- TASK -
Write out the data exactly as given, dropping every picture.

- RECORDS FOR THE EXERCISE -
<<<<
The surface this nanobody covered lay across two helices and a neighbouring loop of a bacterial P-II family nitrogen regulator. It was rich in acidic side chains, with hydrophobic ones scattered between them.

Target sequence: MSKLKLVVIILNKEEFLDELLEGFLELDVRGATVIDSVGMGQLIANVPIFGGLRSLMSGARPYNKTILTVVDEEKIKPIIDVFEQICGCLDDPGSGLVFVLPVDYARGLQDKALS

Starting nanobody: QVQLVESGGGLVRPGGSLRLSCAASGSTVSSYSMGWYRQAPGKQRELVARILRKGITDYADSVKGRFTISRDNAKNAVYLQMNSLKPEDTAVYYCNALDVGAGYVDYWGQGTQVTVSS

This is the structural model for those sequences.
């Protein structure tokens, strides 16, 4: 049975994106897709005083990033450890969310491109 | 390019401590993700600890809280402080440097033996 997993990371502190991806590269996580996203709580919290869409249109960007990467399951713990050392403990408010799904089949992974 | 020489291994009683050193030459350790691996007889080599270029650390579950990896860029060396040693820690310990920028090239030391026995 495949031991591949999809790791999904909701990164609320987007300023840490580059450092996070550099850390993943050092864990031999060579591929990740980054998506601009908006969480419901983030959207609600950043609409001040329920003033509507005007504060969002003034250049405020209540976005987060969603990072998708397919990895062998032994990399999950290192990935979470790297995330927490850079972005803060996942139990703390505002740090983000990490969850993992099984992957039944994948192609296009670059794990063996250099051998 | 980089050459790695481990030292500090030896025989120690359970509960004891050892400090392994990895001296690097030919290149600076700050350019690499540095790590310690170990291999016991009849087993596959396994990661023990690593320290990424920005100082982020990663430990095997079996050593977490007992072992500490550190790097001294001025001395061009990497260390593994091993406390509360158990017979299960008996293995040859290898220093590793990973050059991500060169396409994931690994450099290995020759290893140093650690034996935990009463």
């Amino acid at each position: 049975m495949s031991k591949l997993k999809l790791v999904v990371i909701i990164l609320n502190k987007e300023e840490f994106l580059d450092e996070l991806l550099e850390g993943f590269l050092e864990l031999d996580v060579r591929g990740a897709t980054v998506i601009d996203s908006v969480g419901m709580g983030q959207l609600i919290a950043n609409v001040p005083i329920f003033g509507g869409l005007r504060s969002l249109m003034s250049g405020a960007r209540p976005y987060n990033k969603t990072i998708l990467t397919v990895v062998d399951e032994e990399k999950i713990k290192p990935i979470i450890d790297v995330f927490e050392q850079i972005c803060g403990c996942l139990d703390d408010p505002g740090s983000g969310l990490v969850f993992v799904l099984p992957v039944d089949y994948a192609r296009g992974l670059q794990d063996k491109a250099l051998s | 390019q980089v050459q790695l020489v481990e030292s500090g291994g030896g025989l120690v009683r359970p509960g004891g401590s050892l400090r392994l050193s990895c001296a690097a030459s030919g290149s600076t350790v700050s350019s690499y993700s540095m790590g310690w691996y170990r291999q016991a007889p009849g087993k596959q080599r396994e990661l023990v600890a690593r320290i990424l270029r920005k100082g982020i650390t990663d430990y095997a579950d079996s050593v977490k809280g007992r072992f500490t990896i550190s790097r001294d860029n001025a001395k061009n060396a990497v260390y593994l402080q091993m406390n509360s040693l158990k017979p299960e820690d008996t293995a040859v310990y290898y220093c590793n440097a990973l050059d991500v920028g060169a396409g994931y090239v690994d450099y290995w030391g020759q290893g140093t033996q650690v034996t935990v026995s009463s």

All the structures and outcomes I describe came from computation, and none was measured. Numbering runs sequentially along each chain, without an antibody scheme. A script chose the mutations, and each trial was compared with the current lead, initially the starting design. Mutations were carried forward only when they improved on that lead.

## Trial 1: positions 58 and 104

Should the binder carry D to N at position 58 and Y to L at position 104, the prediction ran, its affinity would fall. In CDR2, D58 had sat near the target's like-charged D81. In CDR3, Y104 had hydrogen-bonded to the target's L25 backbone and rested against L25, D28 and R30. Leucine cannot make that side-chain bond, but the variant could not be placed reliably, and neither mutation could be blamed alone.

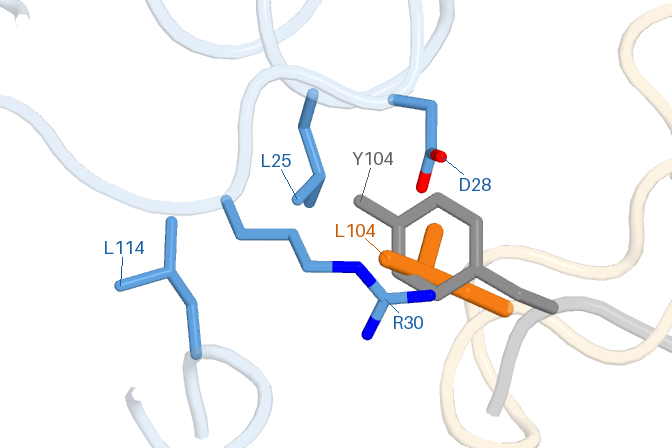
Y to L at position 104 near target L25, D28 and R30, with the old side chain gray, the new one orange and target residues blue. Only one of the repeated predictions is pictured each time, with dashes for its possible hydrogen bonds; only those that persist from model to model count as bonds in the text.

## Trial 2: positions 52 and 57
>>>>
- OUTPUT BELOW -
The surface this nanobody covered lay across two helices and a neighbouring loop of a bacterial P-II family nitrogen regulator. It was rich in acidic side chains, with hydrophobic ones scattered between them.

Target sequence: MSKLKLVVIILNKEEFLDELLEGFLELDVRGATVIDSVGMGQLIANVPIFGGLRSLMSGARPYNKTILTVVDEEKIKPIIDVFEQICGCLDDPGSGLVFVLPVDYARGLQDKALS

Starting nanobody: QVQLVESGGGLVRPGGSLRLSCAASGSTVSSYSMGWYRQAPGKQRELVARILRKGITDYADSVKGRFTISRDNAKNAVYLQMNSLKPEDTAVYYCNALDVGAGYVDYWGQGTQVTVSS

This is the structural model for those sequences.
């Protein structure tokens, strides 16, 4: 049975994106897709005083990033450890969310491109 | 390019401590993700600890809280402080440097033996 997993990371502190991806590269996580996203709580919290869409249109960007990467399951713990050392403990408010799904089949992974 | 020489291994009683050193030459350790691996007889080599270029650390579950990896860029060396040693820690310990920028090239030391026995 495949031991591949999809790791999904909701990164609320987007300023840490580059450092996070550099850390993943050092864990031999060579591929990740980054998506601009908006969480419901983030959207609600950043609409001040329920003033509507005007504060969002003034250049405020209540976005987060969603990072998708397919990895062998032994990399999950290192990935979470790297995330927490850079972005803060996942139990703390505002740090983000990490969850993992099984992957039944994948192609296009670059794990063996250099051998 | 980089050459790695481990030292500090030896025989120690359970509960004891050892400090392994990895001296690097030919290149600076700050350019690499540095790590310690170990291999016991009849087993596959396994990661023990690593320290990424920005100082982020990663430990095997079996050593977490007992072992500490550190790097001294001025001395061009990497260390593994091993406390509360158990017979299960008996293995040859290898220093590793990973050059991500060169396409994931690994450099290995020759290893140093650690034996935990009463």
């Amino acid at each position: 049975m495949s031991k591949l997993k999809l790791v999904v990371i909701i990164l609320n502190k987007e300023e840490f994106l580059d450092e996070l991806l550099e850390g993943f590269l050092e864990l031999d996580v060579r591929g990740a897709t980054v998506i601009d996203s908006v969480g419901m709580g983030q959207l609600i919290a950043n609409v001040p005083i329920f003033g509507g869409l005007r504060s969002l249109m003034s250049g405020a960007r209540p976005y987060n990033k969603t990072i998708l990467t397919v990895v062998d399951e032994e990399k999950i713990k290192p990935i979470i450890d790297v995330f927490e050392q850079i972005c803060g403990c996942l139990d703390d408010p505002g740090s983000g969310l990490v969850f993992v799904l099984p992957v039944d089949y994948a192609r296009g992974l670059q794990d063996k491109a250099l051998s | 390019q980089v050459q790695l020489v481990e030292s500090g291994g030896g025989l120690v009683r359970p509960g004891g401590s050892l400090r392994l050193s990895c001296a690097a030459s030919g290149s600076t350790v700050s350019s690499y993700s540095m790590g310690w691996y170990r291999q016991a007889p009849g087993k596959q080599r396994e990661l023990v600890a690593r320290i990424l270029r920005k100082g982020i650390t990663d430990y095997a579950d079996s050593v977490k809280g007992r072992f500490t990896i550190s790097r001294d860029n001025a001395k061009n060396a990497v260390y593994l402080q091993m406390n509360s040693l158990k017979p299960e820690d008996t293995a040859v310990y290898y220093c590793n440097a990973l050059d991500v920028g060169a396409g994931y090239v690994d450099y290995w030391g020759q290893g140093t033996q650690v034996t935990v026995s009463s």

All the structures and outcomes I describe came from computation, and none was measured. Numbering runs sequentially along each chain, without an antibody scheme. A script chose the mutations, and each trial was compared with the current lead, initially the starting design. Mutations were carried forward only when they improved on that lead.

## Trial 1: positions 58 and 104

Should the binder carry D to N at position 58 and Y to L at position 104, the prediction ran, its affinity would fall. In CDR2, D58 had sat near the target's like-charged D81. In CDR3, Y104 had hydrogen-bonded to the target's L25 backbone and rested against L25, D28 and R30. Leucine cannot make that side-chain bond, but the variant could not be placed reliably, and neither mutation could be blamed alone.

Y to L at position 104 near target L25, D28 and R30, with the old side chain gray, the new one orange and target residues blue. Only one of the repeated predictions is pictured each time, with dashes for its possible hydrogen bonds; only those that persist from model to model count as bonds in the text.

## Trial 2: positions 52 and 57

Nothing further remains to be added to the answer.